Not that any of her own ideas had done them any good. Not really. Made things easier, in a way—kept them informed, kept them feeling like they were doing something right up until this point when it became clear that nothing they'd done or
could
do would make any difference at all—but in the end, had not a whit of effect on the end results.
He said, "We're taking for granted that because
we
know not to use magic next to a meltdown, and that
we
know only the simplest spells are reliable anymore,
everyone
does. But not everyone uses magic as often as those of us here, or couriers who routinely rely on map lights and night glows. If we're going to draw our people back, then I think we should use them within Anfeald for as long as we can. Spread the word to people who lost dispatch access and never regained it, and who might never have heard any of the warnings at all."
Linton looked at Jaime, his interest piqued. "That's a good one, Jaime. All the couriers know Anfeald well enough to have a good fallback if they find their way blocked."
Jaime knuckled her lip, and wondered in a strangely remote aside when on earth she'd picked up that habit. Natt was right. They'd made assumptions; they'd been forced to make assumptions, with all their manpower committed to carrying information on the large scale, dealing with Camolen's macrostructure.
Camolen didn't
have
a macrostructure. Not anymore.
"Good call," she said finally. "No one goes out without at least a day's worth of food and water, though.
And we'll revisit the decision twice a day." She rubbed a hand over her hair, scrubbing it into complete disarray and not caring; the edge of Carey's desk seemed to come up and meet her rump. "I don't know who we're kidding," she said. "No one knows what's happening. No one knows how to stop it. No one knows how many people have died . . . or whether we'll
all
die before this is over. We're not doing anything but keeping ourselves busy until then."

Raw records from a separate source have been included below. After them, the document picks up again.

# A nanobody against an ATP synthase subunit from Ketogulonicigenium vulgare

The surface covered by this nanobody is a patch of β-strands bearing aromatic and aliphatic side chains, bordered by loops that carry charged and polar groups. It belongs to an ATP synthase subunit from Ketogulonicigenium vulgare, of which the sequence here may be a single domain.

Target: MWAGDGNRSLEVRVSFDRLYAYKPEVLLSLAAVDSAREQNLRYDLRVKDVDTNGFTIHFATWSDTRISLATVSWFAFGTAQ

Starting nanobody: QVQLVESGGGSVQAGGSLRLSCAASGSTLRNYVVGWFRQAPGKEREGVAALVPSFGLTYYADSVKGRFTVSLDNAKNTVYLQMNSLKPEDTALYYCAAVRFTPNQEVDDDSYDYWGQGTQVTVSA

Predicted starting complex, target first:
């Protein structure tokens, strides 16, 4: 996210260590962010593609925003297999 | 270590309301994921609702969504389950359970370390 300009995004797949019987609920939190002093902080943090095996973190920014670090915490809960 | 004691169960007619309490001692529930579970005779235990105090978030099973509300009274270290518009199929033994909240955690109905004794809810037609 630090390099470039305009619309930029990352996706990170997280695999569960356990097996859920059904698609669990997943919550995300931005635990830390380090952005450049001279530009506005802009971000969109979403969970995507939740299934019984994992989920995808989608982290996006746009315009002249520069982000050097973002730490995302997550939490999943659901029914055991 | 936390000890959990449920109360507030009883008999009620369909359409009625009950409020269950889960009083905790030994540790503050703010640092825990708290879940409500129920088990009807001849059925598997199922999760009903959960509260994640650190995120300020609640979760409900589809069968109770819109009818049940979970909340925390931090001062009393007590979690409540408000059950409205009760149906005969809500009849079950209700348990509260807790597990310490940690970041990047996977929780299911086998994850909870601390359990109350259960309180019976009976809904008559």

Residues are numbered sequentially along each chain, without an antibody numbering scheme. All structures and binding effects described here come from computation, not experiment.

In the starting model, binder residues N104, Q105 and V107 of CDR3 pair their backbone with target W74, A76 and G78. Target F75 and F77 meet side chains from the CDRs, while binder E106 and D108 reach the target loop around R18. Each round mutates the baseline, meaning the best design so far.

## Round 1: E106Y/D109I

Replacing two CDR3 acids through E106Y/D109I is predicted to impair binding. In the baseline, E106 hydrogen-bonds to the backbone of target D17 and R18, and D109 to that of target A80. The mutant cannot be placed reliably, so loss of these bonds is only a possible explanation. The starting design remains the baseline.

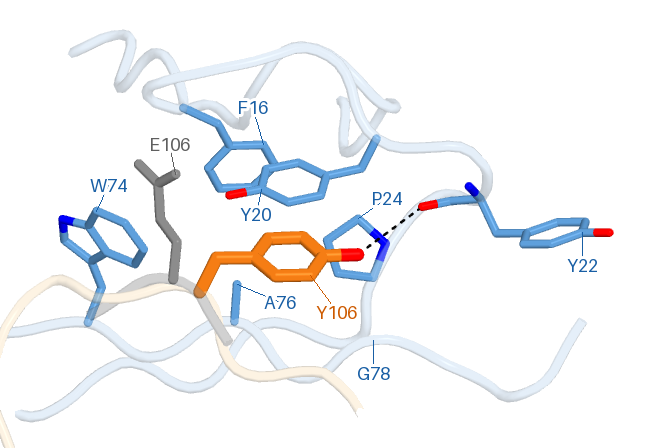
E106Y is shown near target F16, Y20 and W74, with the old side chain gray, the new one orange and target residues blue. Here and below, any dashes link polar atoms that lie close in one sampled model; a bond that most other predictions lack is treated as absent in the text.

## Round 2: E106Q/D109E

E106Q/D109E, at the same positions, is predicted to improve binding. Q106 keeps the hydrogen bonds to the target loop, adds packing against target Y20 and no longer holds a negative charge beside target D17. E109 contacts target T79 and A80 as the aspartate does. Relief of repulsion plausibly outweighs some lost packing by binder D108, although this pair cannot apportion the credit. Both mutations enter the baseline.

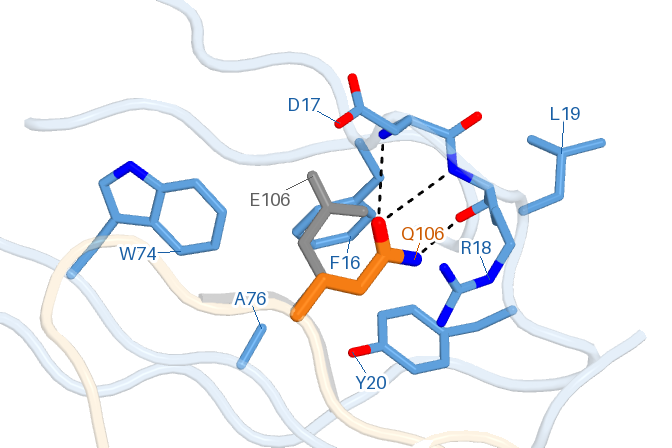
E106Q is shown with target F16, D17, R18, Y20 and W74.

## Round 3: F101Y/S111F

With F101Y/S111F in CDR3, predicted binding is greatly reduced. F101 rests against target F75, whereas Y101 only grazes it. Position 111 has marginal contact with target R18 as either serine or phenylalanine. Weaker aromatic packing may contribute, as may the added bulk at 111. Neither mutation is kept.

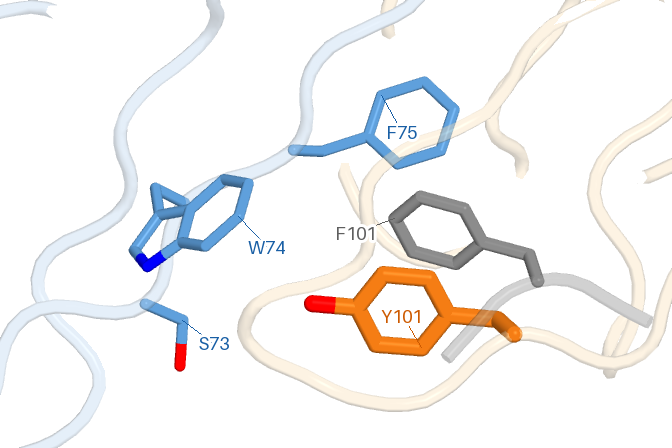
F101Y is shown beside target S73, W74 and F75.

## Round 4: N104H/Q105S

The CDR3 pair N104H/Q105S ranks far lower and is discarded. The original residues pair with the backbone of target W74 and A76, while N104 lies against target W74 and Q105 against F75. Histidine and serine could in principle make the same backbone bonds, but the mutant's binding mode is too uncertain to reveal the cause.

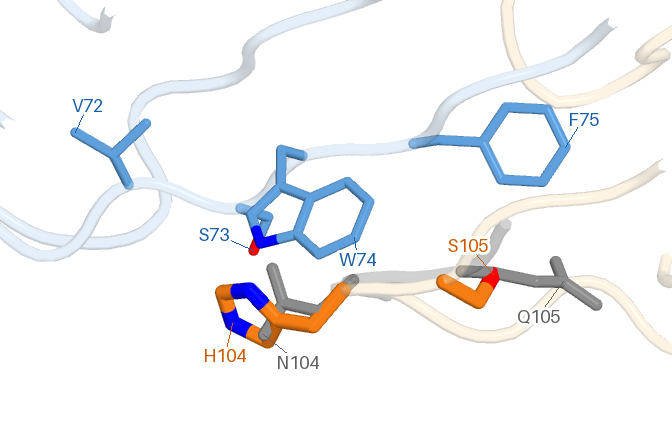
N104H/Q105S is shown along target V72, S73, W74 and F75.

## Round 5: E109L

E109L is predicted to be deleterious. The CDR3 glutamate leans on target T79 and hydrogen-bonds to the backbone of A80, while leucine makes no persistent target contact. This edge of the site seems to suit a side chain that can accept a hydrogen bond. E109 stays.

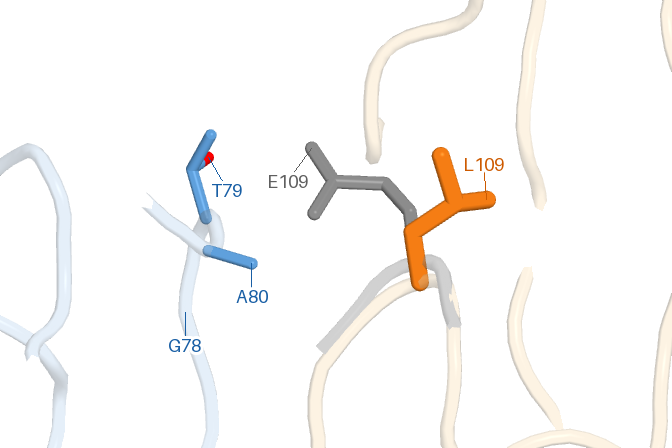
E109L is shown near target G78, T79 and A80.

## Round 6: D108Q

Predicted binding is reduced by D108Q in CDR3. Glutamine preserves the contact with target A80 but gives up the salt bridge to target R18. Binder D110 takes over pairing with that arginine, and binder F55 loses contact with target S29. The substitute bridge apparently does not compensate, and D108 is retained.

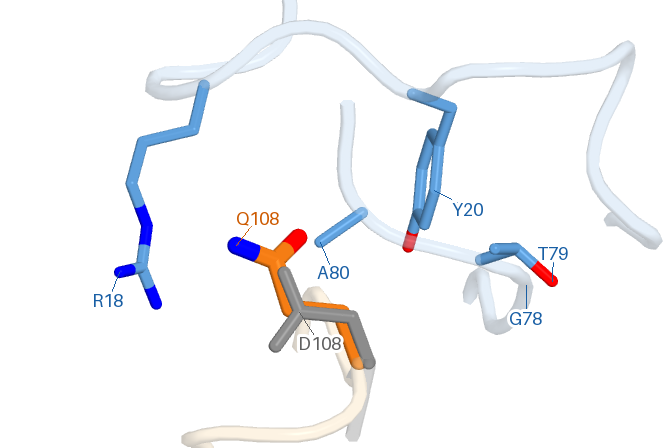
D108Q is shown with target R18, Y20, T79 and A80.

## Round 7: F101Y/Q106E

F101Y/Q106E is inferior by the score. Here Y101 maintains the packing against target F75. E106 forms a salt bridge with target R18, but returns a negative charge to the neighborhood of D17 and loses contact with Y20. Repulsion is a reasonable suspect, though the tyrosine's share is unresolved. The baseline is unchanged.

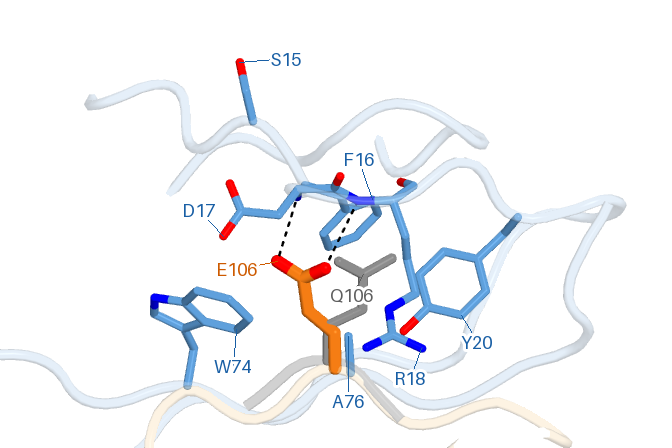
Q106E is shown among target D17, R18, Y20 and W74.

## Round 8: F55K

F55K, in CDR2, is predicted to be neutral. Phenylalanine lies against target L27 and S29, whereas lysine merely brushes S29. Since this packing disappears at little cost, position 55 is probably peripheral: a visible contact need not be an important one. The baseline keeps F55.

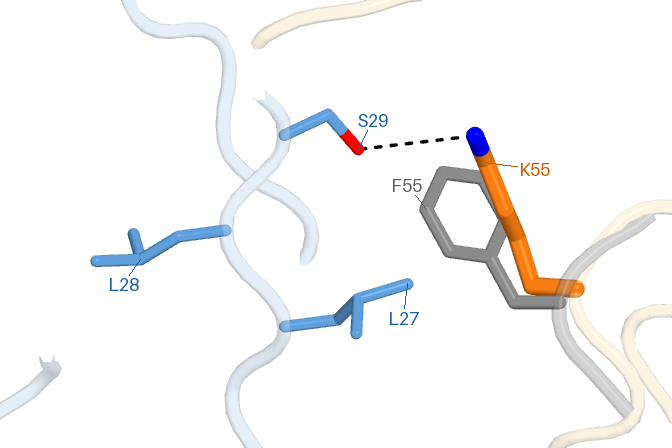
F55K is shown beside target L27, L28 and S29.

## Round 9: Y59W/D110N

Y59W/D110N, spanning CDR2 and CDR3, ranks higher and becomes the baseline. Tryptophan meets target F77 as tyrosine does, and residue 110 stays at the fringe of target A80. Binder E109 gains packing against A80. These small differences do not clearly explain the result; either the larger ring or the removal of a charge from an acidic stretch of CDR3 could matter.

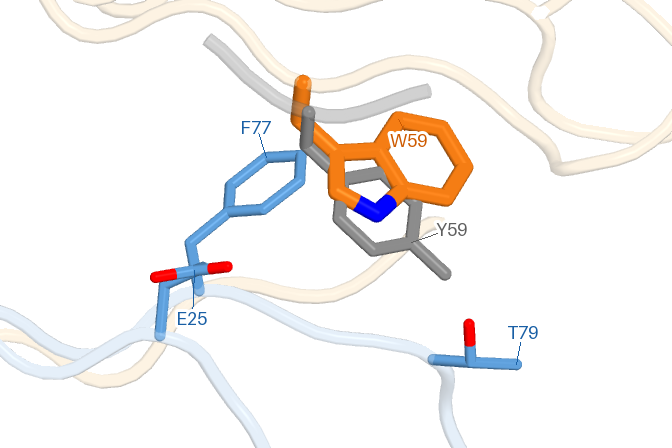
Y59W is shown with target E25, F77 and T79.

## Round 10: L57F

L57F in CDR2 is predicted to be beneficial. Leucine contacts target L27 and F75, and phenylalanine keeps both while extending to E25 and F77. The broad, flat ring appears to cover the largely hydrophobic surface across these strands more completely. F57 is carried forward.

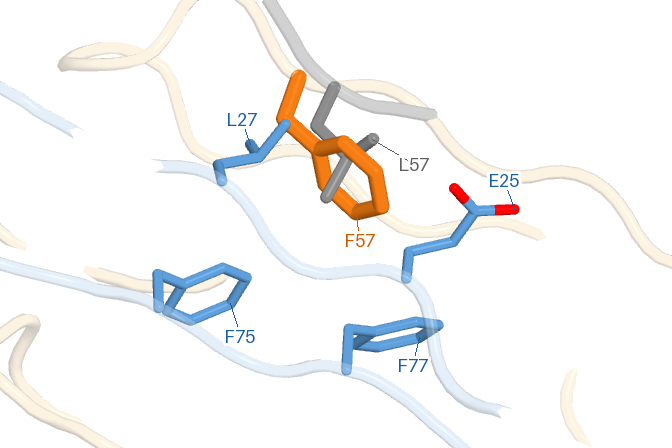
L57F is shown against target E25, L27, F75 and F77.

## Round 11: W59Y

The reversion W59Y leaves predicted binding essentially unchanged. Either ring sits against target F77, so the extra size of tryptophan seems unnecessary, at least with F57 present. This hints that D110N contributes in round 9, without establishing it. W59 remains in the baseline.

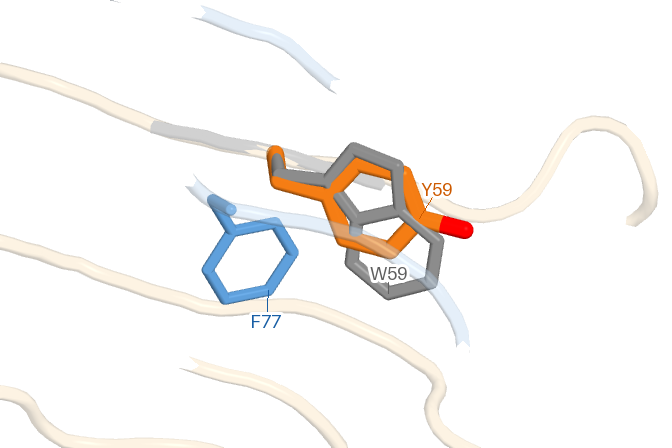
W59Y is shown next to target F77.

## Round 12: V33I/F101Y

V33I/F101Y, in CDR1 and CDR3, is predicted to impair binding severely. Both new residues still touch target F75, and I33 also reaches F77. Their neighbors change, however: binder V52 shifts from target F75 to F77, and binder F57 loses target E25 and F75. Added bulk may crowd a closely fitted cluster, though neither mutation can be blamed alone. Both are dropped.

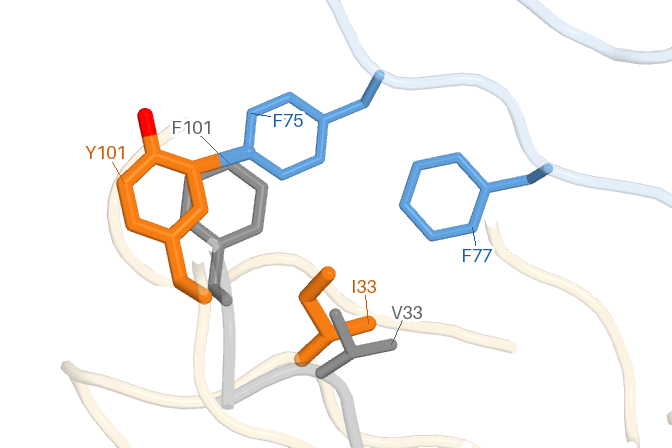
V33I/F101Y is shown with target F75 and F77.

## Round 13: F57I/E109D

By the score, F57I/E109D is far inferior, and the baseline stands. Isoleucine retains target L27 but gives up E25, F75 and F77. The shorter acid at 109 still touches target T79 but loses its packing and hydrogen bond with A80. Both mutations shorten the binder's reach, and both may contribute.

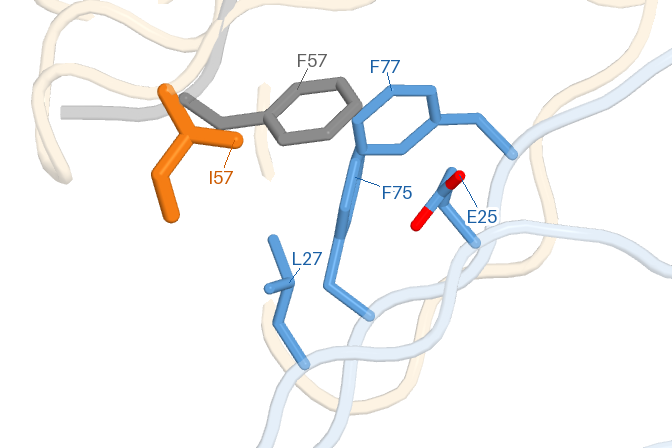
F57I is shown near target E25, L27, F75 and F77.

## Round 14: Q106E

From somewhere, Natt mustered a reassuring firmness . . . or what was meant to be one. The newly habitual uncertainty in his voice diluted his own effectiveness. "We have to trust that the Council has made breakthroughs since the last time we had contact," he said. "Even now, they may be spelling a solution . . . they may have even started clearing up some of the damage. This is
their
job, not ours. We have to trust them to do it."